Romance, Schmo’mance?

Yesterday I read this very thought provoking article called, “You Can’t Marry a Hot Vampire”.  The article starts with saying how there was another article that made the assertion that romance novels are to women what as pornography is to men, that they work the same because they are rooted in illusion. Interesting right? But WTF does that have to do with Vampires?

So, the author then talks about how Twilight is the penultimate in romantic / emotional porn for women because of what it stands for. You have a woman who has two different archetypes of the embodiment of the type of man women want. You have Edward, the “Prince Charming”- he’s well-bred, polite and sensitive with an air of danger (to quote the article). Then you have Jacob (the HOT Taylor Lautner) who is the “Barbarian Prince” -He’s wild, passionate, fun loving, adventurous – uncivlized yet alluring. Two men who are anything a girl could ever want, right? What the articles central point was is that

“In the same way that pornography creates false expectations for physical intimacy, Twilight creates false expectations for relational intimacy. It tells girls it is not unreasonable for them to expect to be hotly pursued by the two most desirable guys they know. It tells them their relationships should be defined by all-consuming passion from Day One. And it tells them their future boyfriends/husbands need not necessarily be “human,” but rather anthropomorphized checklists of masculine ideals.”

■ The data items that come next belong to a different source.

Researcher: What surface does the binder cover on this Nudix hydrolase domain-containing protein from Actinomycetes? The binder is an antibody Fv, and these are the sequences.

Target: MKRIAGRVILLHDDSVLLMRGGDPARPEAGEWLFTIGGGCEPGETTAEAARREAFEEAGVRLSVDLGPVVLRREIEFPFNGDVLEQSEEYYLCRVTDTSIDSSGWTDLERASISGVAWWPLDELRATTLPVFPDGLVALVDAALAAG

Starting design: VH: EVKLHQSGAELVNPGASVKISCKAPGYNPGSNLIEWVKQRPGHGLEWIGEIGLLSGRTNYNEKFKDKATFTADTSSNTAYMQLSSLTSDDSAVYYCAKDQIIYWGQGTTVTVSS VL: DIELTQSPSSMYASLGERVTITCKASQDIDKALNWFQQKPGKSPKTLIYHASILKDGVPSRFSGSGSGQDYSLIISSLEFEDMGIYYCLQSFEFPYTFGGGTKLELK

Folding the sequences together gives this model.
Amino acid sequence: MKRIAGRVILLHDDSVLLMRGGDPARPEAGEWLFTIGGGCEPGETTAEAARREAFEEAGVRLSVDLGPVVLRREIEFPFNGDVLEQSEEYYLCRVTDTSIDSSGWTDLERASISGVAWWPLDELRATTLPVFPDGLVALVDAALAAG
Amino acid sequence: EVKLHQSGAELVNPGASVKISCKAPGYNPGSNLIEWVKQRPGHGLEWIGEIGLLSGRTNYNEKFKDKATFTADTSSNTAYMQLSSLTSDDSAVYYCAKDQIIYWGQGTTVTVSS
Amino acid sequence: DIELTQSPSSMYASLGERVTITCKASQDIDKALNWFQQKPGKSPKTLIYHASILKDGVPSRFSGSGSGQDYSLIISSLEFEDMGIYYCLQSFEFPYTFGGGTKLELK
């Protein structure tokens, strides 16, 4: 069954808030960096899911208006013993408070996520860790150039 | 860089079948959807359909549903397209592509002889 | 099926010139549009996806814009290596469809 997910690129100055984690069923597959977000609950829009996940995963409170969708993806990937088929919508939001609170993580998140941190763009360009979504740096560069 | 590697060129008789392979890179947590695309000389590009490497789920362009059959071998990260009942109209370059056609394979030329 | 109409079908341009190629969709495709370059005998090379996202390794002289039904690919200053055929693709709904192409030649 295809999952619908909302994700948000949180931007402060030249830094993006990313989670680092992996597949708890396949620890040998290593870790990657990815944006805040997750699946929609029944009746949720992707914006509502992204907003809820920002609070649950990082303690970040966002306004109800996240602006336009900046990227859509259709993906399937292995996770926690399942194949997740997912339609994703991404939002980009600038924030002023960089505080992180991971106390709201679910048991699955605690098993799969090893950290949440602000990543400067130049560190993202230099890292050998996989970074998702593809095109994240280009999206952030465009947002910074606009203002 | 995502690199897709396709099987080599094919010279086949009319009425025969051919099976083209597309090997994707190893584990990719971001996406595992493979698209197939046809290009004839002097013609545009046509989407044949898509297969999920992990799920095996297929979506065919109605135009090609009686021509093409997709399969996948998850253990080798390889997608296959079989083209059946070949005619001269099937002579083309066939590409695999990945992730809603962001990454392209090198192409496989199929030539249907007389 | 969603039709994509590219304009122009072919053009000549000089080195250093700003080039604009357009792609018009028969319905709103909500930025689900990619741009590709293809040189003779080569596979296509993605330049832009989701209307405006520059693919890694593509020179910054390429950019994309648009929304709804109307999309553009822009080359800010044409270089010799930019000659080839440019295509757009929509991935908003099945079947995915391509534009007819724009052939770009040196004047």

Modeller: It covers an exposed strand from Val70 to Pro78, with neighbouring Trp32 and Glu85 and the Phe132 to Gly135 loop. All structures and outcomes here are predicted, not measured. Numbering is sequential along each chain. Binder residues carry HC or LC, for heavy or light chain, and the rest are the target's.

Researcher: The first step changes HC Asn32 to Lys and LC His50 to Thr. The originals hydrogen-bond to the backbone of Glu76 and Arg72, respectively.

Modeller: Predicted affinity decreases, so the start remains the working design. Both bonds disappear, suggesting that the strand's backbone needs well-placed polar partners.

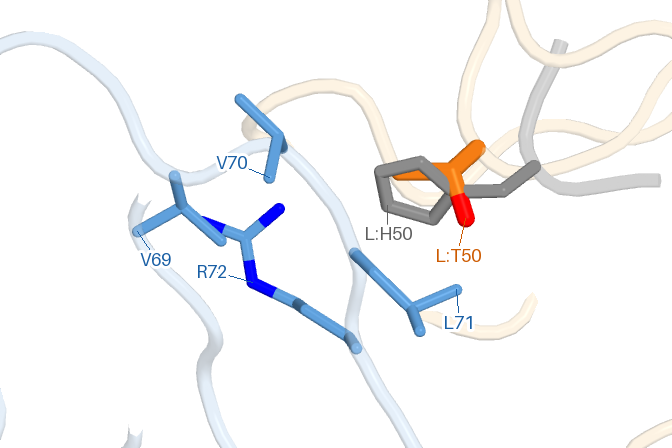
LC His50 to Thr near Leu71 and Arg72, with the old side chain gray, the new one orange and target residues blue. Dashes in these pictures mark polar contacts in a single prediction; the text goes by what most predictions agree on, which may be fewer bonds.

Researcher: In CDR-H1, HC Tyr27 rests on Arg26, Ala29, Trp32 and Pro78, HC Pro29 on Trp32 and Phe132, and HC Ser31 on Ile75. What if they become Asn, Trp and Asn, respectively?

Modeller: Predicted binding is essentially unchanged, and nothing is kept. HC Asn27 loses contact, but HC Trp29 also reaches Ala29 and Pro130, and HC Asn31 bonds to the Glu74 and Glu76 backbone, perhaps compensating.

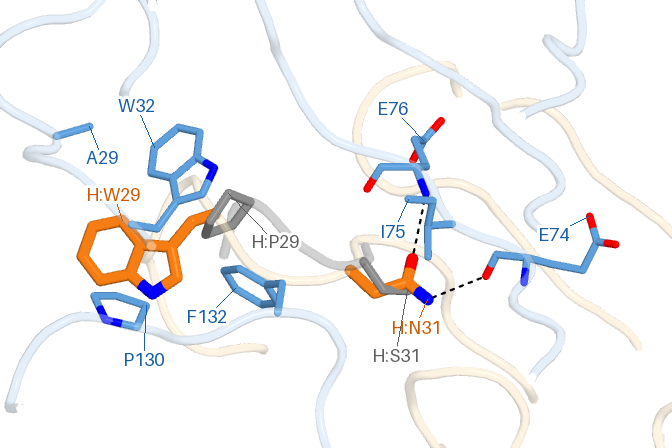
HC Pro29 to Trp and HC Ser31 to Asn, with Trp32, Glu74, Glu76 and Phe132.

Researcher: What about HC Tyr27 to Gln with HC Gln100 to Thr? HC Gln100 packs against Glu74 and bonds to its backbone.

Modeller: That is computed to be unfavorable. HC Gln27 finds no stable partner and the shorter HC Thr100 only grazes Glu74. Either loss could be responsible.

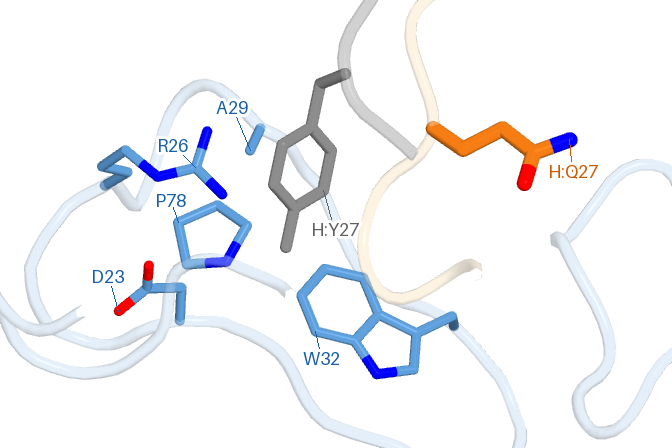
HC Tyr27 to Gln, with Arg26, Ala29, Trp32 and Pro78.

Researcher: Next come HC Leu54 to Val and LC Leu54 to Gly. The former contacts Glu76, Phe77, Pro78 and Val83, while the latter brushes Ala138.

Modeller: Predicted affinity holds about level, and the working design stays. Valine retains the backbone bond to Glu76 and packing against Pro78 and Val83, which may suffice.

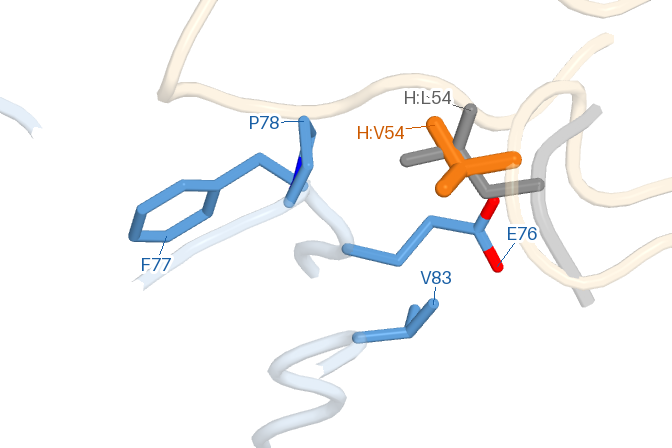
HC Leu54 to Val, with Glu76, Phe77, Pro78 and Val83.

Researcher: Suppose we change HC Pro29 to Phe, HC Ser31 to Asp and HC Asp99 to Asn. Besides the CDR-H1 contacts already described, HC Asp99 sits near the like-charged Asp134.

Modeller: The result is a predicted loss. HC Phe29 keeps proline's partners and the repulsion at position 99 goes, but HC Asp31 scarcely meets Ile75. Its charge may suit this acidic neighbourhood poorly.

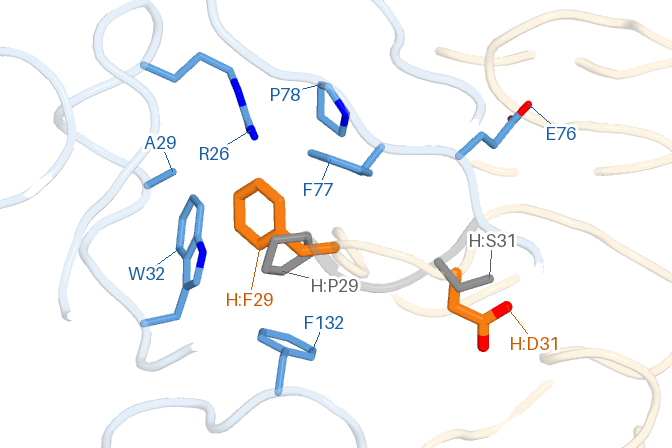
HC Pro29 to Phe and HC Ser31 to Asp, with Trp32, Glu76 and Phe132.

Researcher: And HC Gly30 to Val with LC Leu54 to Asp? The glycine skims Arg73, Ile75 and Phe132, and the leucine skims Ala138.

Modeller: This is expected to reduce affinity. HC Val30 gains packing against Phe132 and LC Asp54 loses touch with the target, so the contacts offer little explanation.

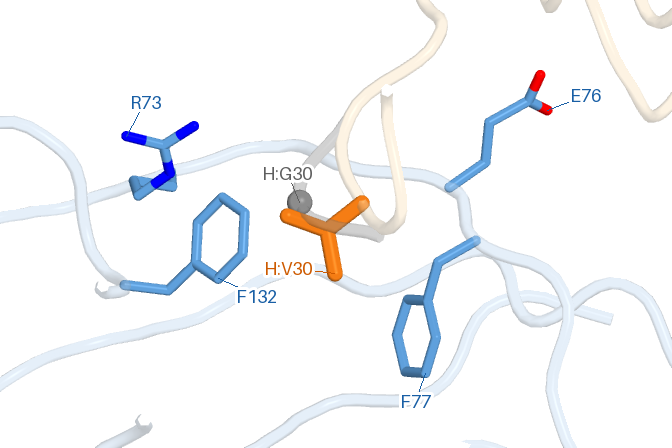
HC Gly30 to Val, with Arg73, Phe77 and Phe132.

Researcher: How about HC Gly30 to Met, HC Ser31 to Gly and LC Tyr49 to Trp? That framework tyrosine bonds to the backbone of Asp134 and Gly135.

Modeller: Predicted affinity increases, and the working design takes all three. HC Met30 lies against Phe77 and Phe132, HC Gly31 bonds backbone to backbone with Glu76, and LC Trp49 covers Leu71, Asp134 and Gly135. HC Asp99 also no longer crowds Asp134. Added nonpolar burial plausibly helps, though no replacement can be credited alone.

He pretty much asserts that women have traded marriage for myth … I think this is interesting.

I will be the first to admit that I romanticize things, in my head. However, to the world I’m always sort of waiting for the other shoe to drop. But the article is kind of true. It’s like that episode of Sex and the City where they call Charlotte out about her “urban relationship myths” and how  it’s always a friend of a friend of a friend, whose man came to his senses, left his wife and they moved to the suburbs and lived happily ever after. But does that stop us from dealing with the emotionally unavailable guy in hopes that he’ll realize that with us his world will change? But is Twilight and its romantic ideals any different from the millions of movies we watch? I am not alone if loving a great romantic comedy, and don’t we almost always finish it up with, “I wish I could find a love like that.” We all wish we could be shopaholics who find a millionaire who loves us despite the fact that we pretty much lied about who we were for our whole courtship (or whatever you call it in 2011).

What’s wrong with fantasy? Is romance as foreign as a wizard academy? What does  Harry Potter stand for? Are we telling people that all these movies about triump and discovery are bullshit too?  Aren’t we encouraged to have imagination and to live our wildest dreams? In The Last Lecture Randy Pausch talks about not letting go of your childhood and how imagination gets your everywhere. I refuse to give up romantic ideals and settle in reality. I have to believe that my “Prince” is out there or else I have to resolve to the fear that it might be a long lonely life!